*** Data shown ***
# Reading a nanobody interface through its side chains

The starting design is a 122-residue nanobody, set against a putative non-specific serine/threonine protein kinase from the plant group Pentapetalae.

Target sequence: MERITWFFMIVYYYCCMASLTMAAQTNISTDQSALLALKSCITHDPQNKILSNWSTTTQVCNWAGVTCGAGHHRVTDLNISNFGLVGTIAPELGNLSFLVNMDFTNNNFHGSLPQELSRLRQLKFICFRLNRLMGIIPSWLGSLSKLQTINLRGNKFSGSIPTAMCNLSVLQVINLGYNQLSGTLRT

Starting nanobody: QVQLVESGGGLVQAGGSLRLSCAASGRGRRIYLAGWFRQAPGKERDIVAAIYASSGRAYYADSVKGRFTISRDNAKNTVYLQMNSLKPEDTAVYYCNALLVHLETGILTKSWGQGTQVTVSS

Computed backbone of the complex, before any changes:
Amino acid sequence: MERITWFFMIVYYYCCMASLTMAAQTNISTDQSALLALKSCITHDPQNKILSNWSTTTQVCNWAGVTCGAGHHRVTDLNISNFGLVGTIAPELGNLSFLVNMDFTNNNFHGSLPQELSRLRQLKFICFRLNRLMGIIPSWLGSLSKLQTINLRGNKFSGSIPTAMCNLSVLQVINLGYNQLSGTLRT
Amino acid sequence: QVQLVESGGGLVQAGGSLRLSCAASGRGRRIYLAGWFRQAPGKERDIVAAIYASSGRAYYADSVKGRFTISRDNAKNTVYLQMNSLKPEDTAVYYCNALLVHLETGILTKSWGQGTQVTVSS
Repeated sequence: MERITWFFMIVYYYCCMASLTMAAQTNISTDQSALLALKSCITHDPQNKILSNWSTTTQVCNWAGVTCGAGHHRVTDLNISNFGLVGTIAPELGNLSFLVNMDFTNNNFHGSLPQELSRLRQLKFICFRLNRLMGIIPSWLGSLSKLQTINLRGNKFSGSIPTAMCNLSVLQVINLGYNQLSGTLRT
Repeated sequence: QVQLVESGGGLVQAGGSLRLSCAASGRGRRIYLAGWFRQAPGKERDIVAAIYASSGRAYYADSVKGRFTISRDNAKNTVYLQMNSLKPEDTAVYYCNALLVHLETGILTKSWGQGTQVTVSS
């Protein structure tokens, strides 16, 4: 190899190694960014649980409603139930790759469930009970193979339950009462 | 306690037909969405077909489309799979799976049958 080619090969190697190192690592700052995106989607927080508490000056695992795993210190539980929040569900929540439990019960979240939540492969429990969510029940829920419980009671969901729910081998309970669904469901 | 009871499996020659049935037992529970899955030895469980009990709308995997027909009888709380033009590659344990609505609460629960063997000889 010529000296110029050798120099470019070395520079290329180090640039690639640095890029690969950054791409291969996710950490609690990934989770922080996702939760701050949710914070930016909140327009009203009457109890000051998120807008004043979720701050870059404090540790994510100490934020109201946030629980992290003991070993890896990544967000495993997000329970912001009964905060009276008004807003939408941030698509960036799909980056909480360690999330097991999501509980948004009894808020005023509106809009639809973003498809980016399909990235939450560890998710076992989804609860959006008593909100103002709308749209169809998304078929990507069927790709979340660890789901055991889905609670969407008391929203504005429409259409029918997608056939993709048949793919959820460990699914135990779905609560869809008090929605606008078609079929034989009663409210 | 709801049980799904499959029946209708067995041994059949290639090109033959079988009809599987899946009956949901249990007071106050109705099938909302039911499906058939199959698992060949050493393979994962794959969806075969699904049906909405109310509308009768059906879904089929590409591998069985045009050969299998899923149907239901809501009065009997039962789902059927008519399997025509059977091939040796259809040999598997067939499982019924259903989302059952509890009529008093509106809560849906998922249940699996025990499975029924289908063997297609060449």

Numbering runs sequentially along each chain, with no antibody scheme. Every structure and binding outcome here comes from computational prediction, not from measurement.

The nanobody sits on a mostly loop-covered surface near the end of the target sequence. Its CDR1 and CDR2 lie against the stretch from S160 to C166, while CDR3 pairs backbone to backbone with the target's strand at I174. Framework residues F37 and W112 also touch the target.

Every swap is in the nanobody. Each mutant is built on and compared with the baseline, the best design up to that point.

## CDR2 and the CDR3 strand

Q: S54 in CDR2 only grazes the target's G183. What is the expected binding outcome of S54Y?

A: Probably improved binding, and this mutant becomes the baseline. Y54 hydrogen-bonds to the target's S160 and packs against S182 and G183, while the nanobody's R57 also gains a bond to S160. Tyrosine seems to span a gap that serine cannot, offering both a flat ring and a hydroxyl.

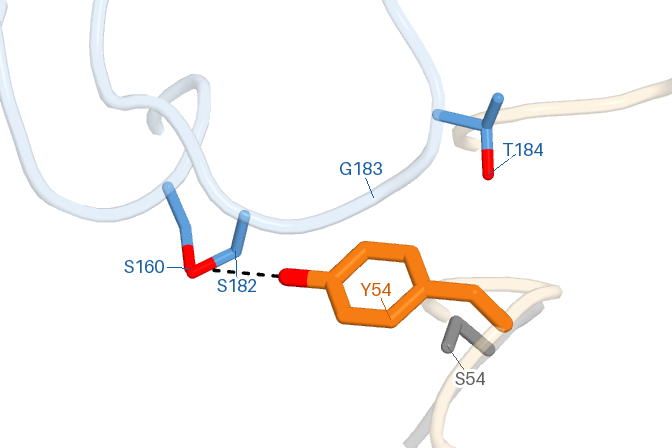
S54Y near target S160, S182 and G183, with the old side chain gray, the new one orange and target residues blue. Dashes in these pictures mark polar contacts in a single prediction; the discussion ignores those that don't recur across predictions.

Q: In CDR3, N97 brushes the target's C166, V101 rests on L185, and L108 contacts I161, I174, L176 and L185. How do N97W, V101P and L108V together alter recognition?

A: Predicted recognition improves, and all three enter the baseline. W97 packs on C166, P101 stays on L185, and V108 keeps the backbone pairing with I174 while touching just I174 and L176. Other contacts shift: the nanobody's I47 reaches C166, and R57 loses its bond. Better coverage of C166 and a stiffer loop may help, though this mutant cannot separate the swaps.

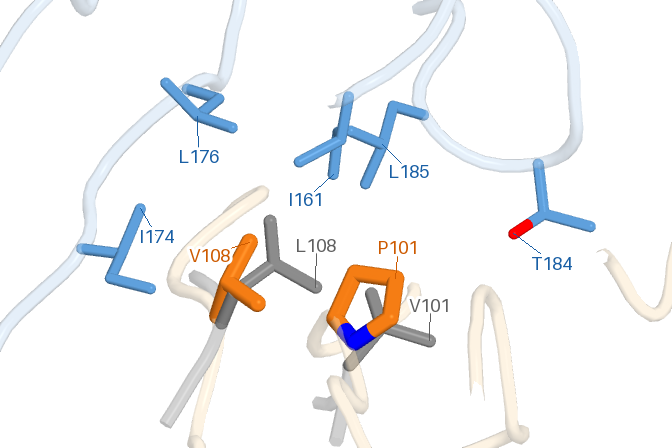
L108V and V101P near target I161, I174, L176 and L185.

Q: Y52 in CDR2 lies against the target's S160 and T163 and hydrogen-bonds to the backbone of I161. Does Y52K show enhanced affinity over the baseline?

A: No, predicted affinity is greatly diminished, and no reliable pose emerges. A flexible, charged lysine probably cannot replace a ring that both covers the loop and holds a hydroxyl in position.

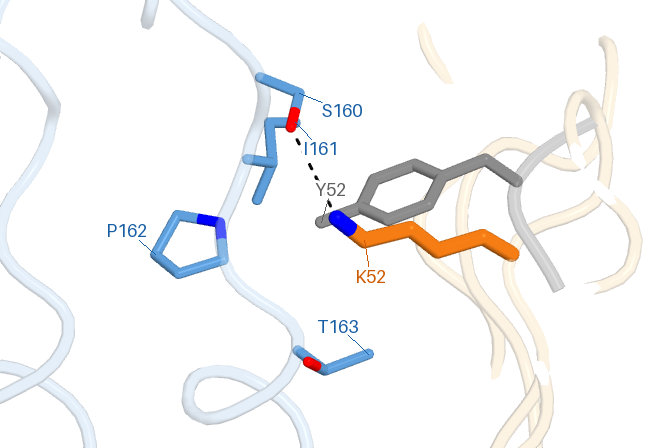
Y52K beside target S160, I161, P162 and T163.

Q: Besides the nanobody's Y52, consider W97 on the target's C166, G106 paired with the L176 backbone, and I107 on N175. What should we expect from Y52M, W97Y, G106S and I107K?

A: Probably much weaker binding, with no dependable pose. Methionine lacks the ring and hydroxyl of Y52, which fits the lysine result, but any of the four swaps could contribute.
***
Copy all lines from the data above that contain the word "affinity".

Answer to this task —
Q: Y52 in CDR2 lies against the target's S160 and T163 and hydrogen-bonds to the backbone of I161. Does Y52K show enhanced affinity over the baseline?
A: No, predicted affinity is greatly diminished, and no reliable pose emerges. A flexible, charged lysine probably cannot replace a ring that both covers the loop and holds a hydroxyl in position.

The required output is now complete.